■ **SUPPLIED MATERIAL**:
▬▬▬▬▬▬▬▬▬▬

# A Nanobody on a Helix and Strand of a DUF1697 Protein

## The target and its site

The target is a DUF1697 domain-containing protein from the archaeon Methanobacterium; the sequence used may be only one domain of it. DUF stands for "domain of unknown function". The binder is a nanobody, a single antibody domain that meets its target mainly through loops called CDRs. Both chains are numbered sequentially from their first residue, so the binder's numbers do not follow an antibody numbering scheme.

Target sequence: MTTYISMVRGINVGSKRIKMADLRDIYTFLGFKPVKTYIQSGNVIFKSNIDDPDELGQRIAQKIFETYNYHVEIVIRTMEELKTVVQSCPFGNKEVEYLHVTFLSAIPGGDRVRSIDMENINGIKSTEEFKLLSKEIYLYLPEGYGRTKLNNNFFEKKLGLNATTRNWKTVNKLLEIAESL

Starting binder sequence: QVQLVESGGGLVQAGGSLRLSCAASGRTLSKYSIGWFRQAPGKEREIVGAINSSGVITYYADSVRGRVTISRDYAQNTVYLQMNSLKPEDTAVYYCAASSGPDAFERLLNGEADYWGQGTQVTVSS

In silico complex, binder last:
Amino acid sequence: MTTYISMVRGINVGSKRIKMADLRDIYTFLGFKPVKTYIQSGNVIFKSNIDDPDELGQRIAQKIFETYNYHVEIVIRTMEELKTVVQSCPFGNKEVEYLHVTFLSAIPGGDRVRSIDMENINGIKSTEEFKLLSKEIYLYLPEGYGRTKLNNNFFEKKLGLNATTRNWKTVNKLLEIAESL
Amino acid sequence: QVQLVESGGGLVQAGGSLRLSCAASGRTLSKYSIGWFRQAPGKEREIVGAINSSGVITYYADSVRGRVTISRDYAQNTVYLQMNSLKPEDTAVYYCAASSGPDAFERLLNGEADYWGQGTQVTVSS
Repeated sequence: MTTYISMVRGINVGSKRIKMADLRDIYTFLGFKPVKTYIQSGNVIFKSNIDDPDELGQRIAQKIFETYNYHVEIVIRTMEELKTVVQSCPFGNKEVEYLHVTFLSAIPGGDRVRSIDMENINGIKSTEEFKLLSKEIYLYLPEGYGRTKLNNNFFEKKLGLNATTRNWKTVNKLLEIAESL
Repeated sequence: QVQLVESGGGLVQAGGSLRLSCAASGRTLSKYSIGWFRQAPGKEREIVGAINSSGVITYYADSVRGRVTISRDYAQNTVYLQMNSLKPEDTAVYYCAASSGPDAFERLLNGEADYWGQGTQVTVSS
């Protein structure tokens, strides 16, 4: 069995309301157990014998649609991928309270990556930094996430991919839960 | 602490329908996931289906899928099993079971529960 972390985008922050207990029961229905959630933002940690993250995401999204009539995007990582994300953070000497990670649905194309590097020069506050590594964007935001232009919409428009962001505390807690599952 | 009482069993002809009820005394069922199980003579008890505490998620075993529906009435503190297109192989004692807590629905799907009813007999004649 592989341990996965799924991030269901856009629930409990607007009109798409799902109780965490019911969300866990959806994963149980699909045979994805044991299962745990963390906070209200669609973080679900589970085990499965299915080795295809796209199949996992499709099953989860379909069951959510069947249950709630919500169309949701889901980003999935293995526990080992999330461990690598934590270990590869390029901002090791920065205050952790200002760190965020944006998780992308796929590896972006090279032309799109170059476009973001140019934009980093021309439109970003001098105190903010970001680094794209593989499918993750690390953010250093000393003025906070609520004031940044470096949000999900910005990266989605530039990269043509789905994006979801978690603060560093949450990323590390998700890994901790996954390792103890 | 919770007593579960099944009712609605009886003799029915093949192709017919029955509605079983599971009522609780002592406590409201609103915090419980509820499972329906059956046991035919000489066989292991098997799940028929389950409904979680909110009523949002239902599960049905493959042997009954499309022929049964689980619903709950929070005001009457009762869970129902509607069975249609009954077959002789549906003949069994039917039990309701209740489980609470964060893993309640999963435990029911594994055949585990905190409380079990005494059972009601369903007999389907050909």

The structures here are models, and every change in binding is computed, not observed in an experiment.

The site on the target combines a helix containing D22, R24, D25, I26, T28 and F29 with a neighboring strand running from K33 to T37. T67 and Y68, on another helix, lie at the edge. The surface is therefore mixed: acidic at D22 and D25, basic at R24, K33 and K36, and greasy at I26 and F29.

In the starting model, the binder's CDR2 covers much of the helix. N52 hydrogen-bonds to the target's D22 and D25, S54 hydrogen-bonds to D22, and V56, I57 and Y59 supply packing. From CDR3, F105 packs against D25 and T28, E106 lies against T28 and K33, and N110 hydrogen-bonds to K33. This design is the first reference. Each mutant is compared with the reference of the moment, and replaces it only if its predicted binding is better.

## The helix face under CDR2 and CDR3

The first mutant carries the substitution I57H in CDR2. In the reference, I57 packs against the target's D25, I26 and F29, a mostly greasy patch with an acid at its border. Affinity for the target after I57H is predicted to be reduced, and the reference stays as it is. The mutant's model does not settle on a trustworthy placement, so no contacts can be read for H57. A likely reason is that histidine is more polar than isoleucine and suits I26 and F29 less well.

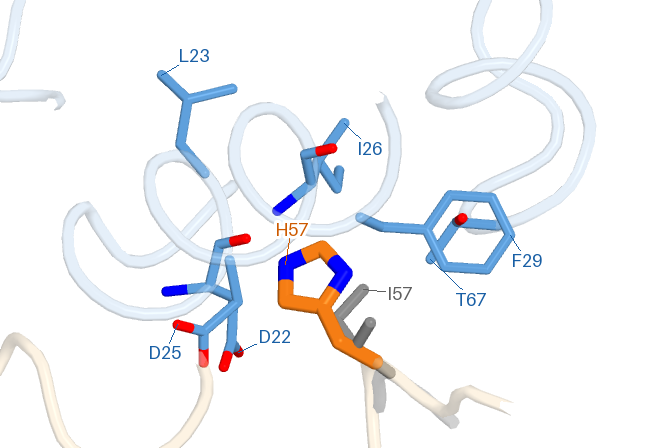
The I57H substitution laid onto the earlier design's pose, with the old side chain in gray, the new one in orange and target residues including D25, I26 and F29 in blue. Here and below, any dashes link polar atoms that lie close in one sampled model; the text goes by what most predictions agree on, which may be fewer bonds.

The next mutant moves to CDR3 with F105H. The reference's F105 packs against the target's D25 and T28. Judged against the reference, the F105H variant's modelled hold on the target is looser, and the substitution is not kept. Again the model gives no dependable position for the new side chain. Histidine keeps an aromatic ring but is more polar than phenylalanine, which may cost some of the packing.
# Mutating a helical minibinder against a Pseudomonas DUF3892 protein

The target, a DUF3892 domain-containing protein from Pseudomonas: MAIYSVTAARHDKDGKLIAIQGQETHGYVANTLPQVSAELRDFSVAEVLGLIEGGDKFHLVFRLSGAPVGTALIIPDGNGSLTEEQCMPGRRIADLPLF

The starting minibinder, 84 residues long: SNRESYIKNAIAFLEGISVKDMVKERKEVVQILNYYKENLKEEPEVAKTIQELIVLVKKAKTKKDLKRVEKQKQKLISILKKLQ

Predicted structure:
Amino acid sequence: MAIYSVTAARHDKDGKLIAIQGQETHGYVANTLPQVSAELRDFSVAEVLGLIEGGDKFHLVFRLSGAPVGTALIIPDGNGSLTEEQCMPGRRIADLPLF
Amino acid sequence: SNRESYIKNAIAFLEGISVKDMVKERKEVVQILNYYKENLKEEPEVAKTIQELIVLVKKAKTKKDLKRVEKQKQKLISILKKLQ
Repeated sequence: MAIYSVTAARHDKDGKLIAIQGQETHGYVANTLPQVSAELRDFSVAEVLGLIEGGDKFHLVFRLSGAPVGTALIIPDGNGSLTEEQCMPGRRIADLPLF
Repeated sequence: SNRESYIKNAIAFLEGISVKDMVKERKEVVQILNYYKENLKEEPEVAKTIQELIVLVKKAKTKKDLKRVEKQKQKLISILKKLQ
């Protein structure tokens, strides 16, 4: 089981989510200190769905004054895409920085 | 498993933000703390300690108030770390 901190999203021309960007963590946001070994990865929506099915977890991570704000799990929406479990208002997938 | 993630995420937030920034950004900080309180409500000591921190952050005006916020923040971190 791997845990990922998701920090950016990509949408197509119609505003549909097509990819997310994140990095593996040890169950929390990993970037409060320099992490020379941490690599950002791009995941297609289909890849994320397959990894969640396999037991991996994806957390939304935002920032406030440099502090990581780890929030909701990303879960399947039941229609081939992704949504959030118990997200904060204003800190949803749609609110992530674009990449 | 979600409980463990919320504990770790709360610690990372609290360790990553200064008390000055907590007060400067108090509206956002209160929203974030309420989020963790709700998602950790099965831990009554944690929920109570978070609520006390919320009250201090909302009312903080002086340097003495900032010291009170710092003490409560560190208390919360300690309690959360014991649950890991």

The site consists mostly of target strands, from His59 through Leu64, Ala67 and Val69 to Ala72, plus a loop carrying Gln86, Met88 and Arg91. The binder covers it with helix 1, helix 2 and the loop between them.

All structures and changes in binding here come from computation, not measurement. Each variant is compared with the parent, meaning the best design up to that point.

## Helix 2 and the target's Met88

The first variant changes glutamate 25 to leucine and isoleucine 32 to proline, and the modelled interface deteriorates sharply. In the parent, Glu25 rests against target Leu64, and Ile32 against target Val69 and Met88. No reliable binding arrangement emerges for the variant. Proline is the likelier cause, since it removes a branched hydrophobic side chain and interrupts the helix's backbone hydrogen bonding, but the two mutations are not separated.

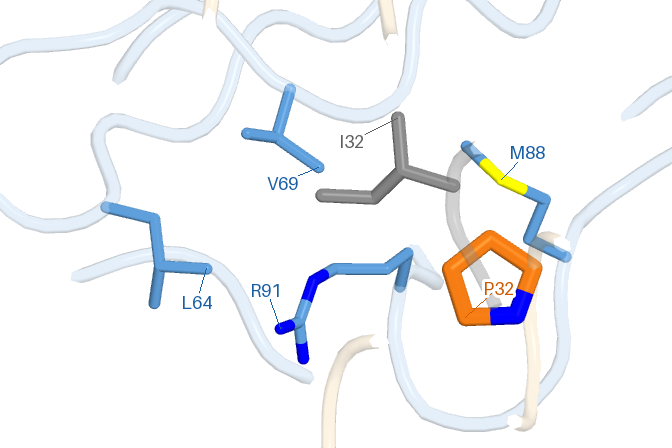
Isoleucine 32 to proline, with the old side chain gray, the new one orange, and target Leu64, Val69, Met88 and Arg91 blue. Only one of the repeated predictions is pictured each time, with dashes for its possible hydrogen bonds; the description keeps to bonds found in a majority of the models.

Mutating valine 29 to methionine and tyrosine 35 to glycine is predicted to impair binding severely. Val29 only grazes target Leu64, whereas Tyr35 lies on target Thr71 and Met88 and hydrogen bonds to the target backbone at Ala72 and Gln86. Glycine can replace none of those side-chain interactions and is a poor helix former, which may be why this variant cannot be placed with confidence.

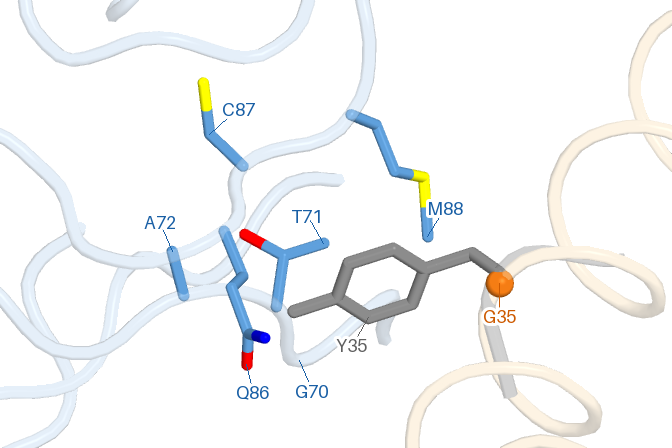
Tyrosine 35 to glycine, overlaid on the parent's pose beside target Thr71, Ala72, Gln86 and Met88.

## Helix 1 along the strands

▬▬▬▬▬▬▬▬▬▬

■ **WHAT IS REQUIRED**:
Retype every line up to and including the one that contains "## The target and its site", beginning at the first line of the records, with no edits.

■ **RESPONSE AREA**:
# A Nanobody on a Helix and Strand of a DUF1697 Protein

## The target and its site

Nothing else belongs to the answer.